We have given an update on recent advances in the handling, manipulation, and detection of magnetic beads in microfluidic systems. Starting from the physics of magnetic actuation and the peculiar properties of magnetic nanoparticles and microparticles, their use in “classical” (i.e., non-microfluidic) biomedical applications, like magnetic separation, immuno-assays, MRI, drug delivery, and hyperthermia, was first discussed. Probably the most prominent advantage of magnetic beads over other solid phases lies in the fact that the particles can be magnetically probed and manipulated using permanent magnets or electromagnets, independent of normal chemical or biological processes. Some of the classical applications, like magnetic separation, have already found their way down to miniaturized fluidic or “lab-on-a-chip” systems that strongly limit the consumption of samples and reagents; in such systems, magnetic beads effectively provided a chemically active substrate with a large surface-to-volume ratio.

We hope to have shown that this novel area of miniaturized applications of magnetic beads offers many exciting possibilities for future developments.

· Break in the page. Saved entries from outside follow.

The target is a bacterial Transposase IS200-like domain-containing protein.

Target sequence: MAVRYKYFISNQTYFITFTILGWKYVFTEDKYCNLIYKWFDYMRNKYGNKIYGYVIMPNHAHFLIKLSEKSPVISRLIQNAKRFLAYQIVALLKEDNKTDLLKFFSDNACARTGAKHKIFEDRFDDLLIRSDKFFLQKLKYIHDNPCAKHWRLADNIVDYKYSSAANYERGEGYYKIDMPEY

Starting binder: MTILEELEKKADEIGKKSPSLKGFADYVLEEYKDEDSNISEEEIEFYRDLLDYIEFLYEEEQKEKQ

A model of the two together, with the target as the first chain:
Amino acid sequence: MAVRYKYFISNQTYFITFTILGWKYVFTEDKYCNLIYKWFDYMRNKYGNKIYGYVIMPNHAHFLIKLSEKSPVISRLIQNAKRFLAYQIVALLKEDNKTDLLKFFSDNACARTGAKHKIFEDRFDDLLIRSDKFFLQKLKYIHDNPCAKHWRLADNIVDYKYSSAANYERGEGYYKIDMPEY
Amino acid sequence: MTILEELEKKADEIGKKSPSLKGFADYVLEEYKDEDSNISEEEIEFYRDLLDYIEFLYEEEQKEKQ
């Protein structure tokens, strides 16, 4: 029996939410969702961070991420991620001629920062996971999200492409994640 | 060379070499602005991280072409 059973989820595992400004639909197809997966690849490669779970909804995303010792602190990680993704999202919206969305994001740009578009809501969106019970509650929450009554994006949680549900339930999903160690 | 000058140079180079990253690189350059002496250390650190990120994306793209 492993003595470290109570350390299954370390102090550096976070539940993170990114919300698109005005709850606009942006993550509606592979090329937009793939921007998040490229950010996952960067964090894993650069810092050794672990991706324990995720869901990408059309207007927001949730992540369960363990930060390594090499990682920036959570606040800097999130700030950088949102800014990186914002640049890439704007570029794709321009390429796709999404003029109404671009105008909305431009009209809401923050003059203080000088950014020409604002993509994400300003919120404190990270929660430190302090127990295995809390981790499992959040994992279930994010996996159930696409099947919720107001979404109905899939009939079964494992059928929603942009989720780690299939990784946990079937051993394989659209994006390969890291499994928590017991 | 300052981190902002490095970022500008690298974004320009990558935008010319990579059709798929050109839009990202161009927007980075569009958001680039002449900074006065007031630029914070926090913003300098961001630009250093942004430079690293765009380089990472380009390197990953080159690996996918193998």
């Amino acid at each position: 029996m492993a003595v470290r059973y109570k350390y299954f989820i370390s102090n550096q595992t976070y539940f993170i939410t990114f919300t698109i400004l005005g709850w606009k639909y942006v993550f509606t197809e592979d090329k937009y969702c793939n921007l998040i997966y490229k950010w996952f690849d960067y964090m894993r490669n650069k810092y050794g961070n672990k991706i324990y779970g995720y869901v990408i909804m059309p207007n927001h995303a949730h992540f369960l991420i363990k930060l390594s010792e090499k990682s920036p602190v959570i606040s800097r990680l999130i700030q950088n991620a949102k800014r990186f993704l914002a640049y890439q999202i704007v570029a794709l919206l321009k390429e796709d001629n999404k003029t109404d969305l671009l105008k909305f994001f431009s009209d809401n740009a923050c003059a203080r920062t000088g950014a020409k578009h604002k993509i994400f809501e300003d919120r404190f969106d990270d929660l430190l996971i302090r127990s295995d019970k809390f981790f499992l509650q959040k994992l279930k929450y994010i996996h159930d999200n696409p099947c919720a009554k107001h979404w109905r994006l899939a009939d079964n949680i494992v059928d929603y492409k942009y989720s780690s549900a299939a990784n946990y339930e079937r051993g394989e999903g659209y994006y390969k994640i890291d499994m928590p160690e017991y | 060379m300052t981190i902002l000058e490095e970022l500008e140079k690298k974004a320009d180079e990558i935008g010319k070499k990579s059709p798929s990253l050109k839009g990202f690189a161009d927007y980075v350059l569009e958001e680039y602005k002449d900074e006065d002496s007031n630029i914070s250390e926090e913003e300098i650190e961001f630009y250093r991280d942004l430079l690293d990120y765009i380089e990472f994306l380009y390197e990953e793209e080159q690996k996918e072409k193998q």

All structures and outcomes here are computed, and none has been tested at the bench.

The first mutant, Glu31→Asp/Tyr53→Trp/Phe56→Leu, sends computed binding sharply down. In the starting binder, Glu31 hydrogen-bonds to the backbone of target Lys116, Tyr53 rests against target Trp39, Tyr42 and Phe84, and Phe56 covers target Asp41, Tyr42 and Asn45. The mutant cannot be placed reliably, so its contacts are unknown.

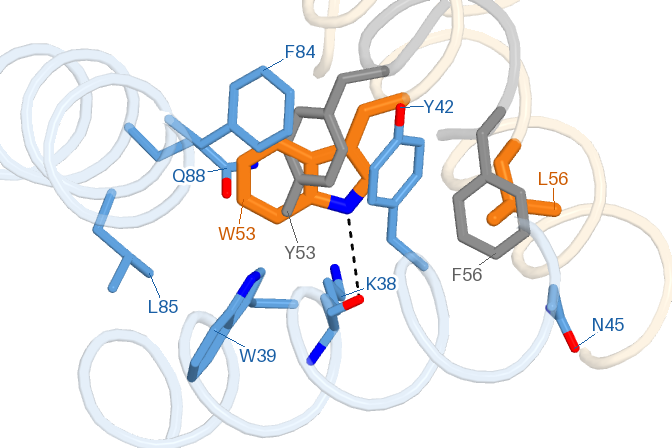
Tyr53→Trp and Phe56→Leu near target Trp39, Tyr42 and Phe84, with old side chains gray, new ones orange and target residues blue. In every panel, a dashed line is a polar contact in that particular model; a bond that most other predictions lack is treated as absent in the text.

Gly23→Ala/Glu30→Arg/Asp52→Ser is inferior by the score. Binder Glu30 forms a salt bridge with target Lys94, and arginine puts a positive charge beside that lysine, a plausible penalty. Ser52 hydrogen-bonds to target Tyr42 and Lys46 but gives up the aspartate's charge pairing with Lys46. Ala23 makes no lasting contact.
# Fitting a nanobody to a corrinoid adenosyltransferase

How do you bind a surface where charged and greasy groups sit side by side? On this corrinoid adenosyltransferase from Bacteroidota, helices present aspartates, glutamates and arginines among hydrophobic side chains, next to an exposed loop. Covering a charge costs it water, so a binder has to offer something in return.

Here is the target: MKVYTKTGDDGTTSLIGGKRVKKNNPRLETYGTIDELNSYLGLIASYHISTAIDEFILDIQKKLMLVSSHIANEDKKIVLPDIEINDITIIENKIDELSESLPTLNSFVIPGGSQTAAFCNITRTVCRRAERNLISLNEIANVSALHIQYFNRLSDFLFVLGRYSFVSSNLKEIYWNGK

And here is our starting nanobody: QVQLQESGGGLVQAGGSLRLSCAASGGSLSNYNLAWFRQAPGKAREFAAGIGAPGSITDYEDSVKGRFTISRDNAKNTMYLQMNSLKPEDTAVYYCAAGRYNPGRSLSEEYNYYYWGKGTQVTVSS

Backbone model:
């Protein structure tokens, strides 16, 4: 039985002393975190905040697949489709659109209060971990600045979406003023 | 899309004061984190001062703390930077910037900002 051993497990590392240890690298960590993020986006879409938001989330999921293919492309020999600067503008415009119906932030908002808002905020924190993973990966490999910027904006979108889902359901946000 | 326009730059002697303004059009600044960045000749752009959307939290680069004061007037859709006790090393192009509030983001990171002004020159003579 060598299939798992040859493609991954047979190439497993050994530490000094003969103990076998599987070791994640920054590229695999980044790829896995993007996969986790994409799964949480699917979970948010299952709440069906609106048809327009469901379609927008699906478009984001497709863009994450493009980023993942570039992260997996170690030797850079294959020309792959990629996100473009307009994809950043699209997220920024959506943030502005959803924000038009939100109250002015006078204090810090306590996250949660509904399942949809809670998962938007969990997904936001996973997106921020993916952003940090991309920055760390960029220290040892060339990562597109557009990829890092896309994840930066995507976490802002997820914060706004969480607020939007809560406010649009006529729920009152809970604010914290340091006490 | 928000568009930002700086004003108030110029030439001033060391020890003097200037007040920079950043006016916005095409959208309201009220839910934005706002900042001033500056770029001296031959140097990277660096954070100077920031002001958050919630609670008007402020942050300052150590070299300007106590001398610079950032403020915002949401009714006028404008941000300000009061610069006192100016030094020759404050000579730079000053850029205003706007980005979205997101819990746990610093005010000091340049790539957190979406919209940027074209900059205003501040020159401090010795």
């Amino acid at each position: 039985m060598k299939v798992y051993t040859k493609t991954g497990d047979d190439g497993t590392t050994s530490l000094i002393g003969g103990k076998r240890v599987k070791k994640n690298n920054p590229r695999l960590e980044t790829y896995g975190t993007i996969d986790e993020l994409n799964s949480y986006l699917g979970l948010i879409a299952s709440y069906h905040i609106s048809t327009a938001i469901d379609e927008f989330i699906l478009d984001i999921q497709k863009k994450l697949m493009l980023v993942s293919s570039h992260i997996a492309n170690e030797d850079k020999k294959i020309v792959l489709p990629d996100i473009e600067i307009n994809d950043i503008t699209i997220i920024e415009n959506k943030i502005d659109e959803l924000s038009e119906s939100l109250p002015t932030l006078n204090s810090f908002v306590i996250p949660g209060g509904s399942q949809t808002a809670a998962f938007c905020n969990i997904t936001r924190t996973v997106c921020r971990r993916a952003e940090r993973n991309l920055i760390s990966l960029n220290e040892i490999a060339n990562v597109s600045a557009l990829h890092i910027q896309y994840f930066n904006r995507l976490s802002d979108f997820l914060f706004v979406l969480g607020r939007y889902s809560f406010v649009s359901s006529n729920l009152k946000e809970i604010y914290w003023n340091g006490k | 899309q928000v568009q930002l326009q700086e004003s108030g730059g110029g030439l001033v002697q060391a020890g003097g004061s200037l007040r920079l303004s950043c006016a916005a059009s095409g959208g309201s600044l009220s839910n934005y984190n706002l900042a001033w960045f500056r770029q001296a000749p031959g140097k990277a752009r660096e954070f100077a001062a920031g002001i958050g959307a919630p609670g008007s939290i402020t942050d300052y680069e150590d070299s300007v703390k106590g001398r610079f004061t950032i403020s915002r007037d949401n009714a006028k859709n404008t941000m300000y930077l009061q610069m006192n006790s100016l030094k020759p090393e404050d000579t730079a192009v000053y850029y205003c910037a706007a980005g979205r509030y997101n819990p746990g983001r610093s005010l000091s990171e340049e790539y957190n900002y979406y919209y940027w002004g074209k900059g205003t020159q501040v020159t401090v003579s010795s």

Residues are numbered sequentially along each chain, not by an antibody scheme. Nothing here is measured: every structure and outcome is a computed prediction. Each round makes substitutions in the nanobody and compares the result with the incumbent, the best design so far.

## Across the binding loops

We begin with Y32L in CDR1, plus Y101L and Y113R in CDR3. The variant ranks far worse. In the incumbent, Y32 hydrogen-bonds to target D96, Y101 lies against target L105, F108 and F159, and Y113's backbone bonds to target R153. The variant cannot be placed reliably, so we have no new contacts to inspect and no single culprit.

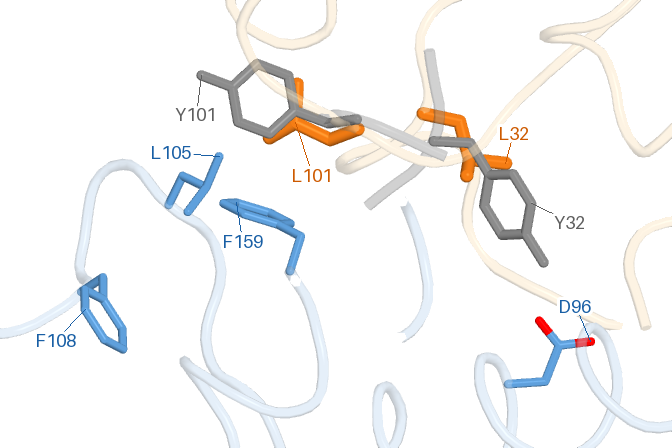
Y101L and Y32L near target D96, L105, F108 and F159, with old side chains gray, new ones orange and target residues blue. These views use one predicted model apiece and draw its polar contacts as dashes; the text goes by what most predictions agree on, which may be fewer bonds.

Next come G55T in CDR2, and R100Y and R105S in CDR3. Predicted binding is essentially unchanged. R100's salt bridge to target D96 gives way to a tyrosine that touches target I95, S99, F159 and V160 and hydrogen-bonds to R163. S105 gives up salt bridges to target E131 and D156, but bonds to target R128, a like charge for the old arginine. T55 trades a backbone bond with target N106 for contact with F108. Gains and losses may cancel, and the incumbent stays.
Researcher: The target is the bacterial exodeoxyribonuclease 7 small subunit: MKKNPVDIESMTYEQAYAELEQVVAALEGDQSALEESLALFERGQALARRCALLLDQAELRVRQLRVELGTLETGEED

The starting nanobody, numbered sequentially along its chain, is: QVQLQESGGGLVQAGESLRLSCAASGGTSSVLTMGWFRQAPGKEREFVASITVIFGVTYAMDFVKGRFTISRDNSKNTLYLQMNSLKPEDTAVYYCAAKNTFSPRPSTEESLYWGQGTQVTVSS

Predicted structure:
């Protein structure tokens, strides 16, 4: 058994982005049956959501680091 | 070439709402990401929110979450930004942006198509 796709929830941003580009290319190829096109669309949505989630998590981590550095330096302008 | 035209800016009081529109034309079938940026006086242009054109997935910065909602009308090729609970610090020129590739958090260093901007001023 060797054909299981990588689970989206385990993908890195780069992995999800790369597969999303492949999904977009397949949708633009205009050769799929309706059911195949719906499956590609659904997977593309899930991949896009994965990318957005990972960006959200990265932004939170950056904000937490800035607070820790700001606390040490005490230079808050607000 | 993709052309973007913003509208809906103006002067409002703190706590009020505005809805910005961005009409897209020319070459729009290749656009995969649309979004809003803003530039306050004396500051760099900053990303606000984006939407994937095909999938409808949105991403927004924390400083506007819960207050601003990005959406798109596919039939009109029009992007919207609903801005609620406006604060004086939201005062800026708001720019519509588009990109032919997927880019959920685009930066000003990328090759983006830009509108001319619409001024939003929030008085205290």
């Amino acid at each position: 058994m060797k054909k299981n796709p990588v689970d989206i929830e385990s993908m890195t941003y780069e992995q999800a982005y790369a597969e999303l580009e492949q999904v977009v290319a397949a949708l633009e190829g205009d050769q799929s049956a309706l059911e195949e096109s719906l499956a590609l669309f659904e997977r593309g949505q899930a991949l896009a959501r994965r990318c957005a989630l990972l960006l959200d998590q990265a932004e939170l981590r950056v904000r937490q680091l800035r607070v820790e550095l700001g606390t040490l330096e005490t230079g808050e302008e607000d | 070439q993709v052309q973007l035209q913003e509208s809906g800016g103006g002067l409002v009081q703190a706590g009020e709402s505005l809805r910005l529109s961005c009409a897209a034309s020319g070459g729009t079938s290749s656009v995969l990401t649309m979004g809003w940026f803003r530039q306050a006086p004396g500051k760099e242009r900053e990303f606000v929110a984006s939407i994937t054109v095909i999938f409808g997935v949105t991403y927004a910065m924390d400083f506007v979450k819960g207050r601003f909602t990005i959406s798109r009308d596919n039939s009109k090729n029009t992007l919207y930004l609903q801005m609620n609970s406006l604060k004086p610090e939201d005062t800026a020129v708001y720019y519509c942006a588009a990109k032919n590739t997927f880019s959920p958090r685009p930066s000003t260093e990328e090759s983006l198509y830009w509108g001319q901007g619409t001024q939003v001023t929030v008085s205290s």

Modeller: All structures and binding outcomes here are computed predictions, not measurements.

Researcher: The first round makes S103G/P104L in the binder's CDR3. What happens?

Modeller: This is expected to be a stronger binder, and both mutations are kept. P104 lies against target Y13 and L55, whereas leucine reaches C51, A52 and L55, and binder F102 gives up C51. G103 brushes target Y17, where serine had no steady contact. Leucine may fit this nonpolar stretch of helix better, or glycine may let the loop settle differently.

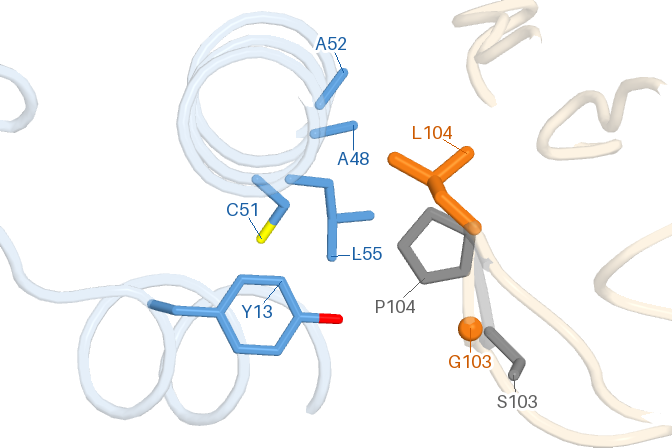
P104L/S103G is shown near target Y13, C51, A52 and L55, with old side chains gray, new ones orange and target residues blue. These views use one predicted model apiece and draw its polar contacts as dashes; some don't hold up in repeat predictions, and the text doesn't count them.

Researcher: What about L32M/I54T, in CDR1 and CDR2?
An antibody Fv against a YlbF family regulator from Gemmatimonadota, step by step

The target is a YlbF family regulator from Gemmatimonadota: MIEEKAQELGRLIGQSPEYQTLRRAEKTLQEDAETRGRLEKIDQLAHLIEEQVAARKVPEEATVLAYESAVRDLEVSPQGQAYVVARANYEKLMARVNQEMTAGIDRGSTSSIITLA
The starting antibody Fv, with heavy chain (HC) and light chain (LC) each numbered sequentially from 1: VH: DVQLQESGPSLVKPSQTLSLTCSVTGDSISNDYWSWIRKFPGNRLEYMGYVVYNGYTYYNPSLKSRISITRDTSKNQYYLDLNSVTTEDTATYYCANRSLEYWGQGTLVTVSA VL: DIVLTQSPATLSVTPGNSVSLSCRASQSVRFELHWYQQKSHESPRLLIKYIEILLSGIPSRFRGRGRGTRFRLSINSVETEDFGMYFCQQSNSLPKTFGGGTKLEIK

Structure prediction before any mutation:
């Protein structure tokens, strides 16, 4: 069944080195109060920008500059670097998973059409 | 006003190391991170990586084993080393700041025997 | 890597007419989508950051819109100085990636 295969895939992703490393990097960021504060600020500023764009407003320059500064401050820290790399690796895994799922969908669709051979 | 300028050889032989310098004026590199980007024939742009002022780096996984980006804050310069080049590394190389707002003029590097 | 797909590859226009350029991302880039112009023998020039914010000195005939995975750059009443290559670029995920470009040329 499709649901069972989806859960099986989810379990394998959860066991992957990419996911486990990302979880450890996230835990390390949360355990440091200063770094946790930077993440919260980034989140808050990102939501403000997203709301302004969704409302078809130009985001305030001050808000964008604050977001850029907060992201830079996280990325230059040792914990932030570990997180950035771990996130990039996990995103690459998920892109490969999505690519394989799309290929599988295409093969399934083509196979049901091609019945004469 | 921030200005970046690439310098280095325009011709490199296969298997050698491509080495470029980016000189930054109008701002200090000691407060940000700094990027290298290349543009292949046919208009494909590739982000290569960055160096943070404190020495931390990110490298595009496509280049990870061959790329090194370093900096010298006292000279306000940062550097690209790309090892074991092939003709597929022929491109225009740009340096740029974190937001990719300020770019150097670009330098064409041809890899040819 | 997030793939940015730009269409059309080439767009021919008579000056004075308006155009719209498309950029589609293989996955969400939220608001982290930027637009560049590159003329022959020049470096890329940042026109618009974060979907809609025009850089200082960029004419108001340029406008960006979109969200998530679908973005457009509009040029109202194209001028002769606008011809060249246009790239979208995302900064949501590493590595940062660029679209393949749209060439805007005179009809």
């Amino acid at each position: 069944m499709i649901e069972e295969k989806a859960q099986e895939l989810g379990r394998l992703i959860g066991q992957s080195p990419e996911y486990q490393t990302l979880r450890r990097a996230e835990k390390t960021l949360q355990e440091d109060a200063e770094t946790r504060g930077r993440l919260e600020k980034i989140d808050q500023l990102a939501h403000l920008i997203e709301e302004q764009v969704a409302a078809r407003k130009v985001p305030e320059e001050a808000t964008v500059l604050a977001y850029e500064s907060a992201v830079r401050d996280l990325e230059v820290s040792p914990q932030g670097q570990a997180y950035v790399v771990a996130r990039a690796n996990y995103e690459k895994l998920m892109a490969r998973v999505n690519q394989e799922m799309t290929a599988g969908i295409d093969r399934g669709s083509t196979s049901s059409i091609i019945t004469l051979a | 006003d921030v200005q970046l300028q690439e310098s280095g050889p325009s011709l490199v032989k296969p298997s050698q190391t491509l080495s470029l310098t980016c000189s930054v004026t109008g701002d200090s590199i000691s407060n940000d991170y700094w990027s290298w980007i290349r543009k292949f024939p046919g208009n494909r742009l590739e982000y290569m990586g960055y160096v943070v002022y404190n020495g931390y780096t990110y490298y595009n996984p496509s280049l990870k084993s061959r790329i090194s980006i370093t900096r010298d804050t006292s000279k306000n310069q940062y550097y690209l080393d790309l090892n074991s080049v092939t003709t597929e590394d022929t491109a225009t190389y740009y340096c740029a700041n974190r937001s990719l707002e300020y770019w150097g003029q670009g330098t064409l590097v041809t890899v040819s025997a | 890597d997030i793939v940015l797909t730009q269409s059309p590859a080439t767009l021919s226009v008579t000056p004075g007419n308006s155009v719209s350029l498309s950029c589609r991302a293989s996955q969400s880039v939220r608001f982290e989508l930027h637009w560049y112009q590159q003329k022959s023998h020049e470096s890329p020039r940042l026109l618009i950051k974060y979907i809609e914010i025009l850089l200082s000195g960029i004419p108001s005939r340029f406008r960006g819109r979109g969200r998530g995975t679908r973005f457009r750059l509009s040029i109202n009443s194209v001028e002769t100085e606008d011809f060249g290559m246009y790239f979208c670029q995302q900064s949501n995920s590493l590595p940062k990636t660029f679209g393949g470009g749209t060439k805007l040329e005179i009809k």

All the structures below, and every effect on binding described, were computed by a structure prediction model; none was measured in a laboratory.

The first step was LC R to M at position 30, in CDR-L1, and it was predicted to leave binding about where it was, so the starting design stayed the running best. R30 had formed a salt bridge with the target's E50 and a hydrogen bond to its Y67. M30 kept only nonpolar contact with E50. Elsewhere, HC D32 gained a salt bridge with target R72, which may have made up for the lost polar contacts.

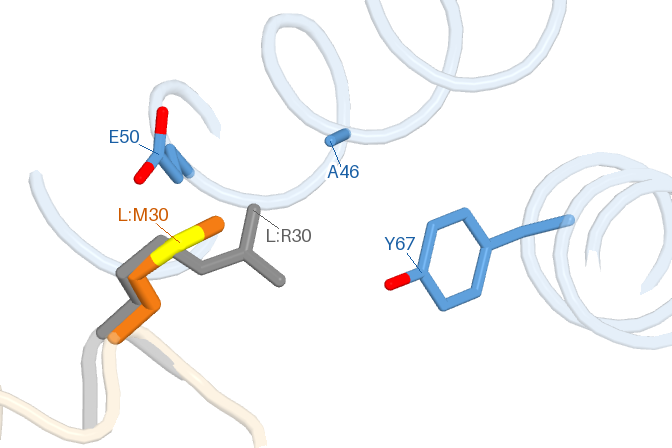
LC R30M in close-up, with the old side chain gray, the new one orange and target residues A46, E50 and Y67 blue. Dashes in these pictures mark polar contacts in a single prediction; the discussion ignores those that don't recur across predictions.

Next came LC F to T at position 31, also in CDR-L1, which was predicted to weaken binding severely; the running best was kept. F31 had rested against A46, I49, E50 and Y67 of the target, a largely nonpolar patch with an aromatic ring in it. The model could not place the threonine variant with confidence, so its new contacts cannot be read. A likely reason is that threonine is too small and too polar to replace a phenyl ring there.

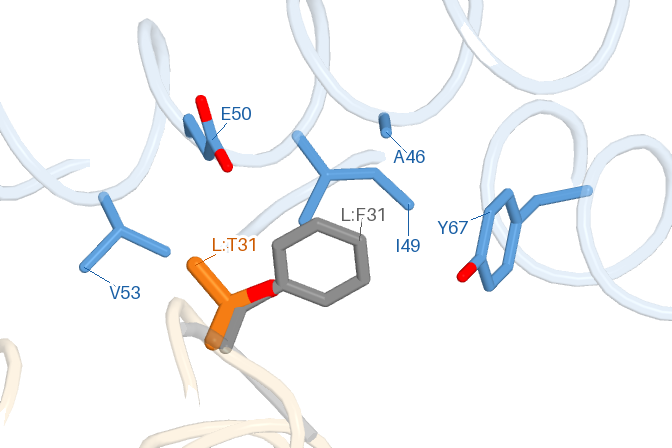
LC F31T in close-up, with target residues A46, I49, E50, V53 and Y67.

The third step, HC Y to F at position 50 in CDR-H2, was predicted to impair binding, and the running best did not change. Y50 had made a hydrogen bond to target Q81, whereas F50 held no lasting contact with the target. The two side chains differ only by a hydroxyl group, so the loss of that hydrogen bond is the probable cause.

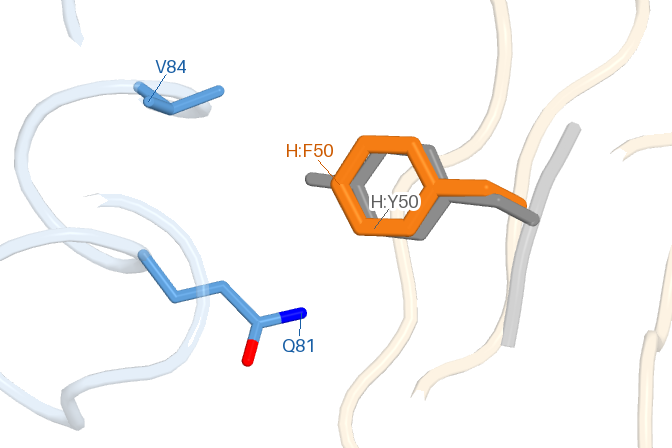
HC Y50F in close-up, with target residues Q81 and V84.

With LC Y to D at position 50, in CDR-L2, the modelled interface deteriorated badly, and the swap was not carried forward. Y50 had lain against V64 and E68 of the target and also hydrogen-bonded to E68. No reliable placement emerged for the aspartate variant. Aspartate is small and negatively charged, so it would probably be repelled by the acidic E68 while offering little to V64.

It is a highly multidisciplinary area, requiring a range of scientific knowledge, from inorganic chemistry involved in the preparation of the magnetic beads, through biochemistry and medical science to allow for their functionalization and, of course, the basic physics of magnetism and magnetic materials. What is remarkable is that nearly all important functions in a bio-assay can be realized using magnetic beads: sample purification, providing a solid substrate to the sample, mixing, labeling, manipulation and transport, and, finally, separation. Therefore, magnetic assays, especially those employing magnetic nanoparticles as specific labels, will certainly find more applications in the near future. Magnetic labeling is more universal and robust than fluorescent labeling, in the sense that the magnetism of the particles cannot be quenched at normal working temperatures. The progress in this area will be supported by the further development of magnetic field sensor hardware technology, which will allow the detection of one or just a few magnetic labels. Extremely promising is the fact that increasingly smaller single beads can be detected by correctly scaling down all the dimensions of the detection system. Ultra-small nanometric beads offer the potential to be of the same size or smaller than the biomolecules attached to them, thereby, providing minimum disturbance to chemical and biological processes and benefitting from decreased diffusion times. Combining such particles and their detection system with the recently developed magnetic manipulation techniques could result in highly integrated bio-assay systems in which all functions (from sample treatment to read-out) could be extremely miniaturized.

It is now generally recognized that nanotechnologies and biosciences will be one of the leading and most promising areas of research and development in the 21st century. I hope this review made clear that magnetic beads could play a very important role in these developments.